The party was directing its energies to support Moscow’s then policy of promoting popular fronts around Soviet policy objectives (“Rotfront” Kisch shouted to his supporters on the dock), particularly their opposition to re-armament by the democracies in response to Hitler’s rapid re-armament of Germany.

The Lyons Government, acting on advice from the British security service, barred his entry to Australia and later sought to deport him using the notorious dictation test - in Scottish Gaelic. The matter was fought through the front pages of the media, by public rallies and in the High Court where, ultimately, H.V. Evatt was able to deliver a rebuke to R.G. Menzies, Lyons’ Attorney-General.

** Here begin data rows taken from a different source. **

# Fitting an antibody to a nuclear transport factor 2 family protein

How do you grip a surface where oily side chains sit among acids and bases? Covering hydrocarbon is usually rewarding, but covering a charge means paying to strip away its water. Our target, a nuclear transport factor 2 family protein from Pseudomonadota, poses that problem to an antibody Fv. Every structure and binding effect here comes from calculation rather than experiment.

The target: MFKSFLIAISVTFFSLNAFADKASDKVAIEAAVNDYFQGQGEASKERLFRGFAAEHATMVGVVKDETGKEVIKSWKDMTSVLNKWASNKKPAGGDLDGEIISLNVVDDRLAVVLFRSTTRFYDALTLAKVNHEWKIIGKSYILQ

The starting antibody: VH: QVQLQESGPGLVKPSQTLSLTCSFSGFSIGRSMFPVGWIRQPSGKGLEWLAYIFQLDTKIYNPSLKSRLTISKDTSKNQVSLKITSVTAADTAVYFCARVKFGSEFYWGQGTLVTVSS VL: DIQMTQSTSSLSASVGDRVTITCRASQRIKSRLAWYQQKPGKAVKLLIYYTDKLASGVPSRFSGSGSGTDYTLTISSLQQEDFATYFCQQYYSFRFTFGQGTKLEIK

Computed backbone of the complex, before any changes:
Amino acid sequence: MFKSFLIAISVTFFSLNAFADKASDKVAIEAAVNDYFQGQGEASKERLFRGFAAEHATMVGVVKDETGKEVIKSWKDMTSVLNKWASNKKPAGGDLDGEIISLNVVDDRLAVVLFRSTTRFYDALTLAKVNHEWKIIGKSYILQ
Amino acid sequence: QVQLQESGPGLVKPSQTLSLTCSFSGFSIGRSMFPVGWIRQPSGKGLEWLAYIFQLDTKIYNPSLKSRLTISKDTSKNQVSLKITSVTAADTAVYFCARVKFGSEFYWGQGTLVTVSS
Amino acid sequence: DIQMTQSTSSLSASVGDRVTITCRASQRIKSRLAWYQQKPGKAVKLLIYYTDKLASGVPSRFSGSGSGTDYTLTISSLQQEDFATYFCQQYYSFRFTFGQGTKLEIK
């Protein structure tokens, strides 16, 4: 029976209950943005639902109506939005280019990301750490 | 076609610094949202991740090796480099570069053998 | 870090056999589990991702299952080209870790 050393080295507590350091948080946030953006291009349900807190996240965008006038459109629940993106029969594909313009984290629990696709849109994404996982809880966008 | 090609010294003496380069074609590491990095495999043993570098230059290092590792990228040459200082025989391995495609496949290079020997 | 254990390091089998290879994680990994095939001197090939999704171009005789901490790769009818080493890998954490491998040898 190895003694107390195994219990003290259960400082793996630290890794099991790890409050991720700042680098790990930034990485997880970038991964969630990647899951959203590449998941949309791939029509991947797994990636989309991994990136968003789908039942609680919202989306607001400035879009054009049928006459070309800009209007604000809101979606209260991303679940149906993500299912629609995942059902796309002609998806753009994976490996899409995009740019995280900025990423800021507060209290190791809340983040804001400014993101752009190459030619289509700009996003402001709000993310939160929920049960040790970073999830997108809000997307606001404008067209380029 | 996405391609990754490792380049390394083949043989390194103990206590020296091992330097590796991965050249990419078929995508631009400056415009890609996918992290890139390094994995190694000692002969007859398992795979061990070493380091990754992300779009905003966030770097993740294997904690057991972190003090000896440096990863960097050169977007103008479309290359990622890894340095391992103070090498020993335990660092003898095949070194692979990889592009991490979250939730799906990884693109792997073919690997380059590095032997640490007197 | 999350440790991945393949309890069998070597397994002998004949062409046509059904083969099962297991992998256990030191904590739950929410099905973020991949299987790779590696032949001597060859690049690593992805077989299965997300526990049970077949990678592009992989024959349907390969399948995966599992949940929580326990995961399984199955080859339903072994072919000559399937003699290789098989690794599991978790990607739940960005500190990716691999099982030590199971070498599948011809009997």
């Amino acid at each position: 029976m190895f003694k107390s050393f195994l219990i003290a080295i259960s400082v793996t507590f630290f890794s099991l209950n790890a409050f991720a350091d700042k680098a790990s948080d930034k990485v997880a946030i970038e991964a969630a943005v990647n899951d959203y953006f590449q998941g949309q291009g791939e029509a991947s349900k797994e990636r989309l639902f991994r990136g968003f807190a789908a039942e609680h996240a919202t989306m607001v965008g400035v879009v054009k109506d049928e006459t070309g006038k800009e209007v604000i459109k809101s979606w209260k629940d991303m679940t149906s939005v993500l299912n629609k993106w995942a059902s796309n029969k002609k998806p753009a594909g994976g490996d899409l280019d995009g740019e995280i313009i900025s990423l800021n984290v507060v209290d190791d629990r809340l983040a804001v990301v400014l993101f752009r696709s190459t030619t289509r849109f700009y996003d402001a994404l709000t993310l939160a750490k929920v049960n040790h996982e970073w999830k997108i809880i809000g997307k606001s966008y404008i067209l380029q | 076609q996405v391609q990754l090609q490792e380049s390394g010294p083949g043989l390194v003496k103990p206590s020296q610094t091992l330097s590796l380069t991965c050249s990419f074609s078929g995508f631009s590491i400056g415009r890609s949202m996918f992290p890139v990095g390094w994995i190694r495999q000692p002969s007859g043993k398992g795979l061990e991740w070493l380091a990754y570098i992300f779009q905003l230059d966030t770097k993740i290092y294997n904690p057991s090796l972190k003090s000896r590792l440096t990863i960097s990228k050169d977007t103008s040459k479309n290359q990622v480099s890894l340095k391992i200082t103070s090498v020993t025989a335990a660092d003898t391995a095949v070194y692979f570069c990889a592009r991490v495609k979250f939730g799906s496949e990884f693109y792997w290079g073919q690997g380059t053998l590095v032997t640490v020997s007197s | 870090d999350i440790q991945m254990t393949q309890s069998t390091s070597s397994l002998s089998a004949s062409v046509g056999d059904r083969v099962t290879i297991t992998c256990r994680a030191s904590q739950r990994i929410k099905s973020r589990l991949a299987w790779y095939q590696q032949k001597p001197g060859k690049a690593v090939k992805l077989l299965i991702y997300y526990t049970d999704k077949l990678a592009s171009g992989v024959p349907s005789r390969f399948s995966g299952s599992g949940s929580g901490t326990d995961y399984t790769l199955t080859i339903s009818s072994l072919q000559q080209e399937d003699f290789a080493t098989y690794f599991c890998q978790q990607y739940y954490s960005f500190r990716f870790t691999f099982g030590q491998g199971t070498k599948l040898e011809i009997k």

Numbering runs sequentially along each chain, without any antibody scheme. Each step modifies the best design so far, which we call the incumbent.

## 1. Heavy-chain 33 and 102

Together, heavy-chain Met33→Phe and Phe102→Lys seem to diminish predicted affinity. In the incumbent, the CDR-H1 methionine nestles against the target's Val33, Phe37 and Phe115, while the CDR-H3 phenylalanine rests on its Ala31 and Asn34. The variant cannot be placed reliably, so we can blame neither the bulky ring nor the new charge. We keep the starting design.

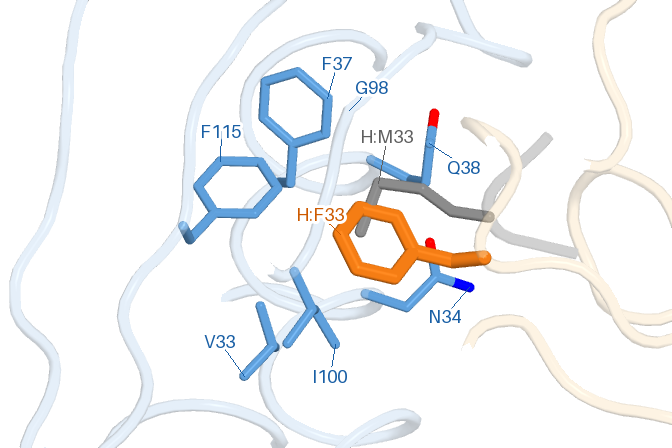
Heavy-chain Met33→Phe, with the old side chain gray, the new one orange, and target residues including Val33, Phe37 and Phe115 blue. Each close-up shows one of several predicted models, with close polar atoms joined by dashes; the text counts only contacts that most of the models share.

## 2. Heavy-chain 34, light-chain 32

Kisch’s subsequent speaking tour was judged by the Communist-led left to have been a resounding success. The visit had little observable political consequence, for example through promoting the isolationist policies of the Labor Party. His writings were never widely read in English, and still aren’t. We need to look further for the roots of the current myth.

Kisch grew up in Prague before the World War I under the Austro-Hungarian Empire: a German speaker with little affiliation to the native Slav culture. He became a journalist after failing in his early attempts at overt fiction. He served in the Austrian army in the World War Iand took a leading role in an amateurish attempt at a putsch by a faction of the army inspired by the Bolshevik seizure of power in Russia.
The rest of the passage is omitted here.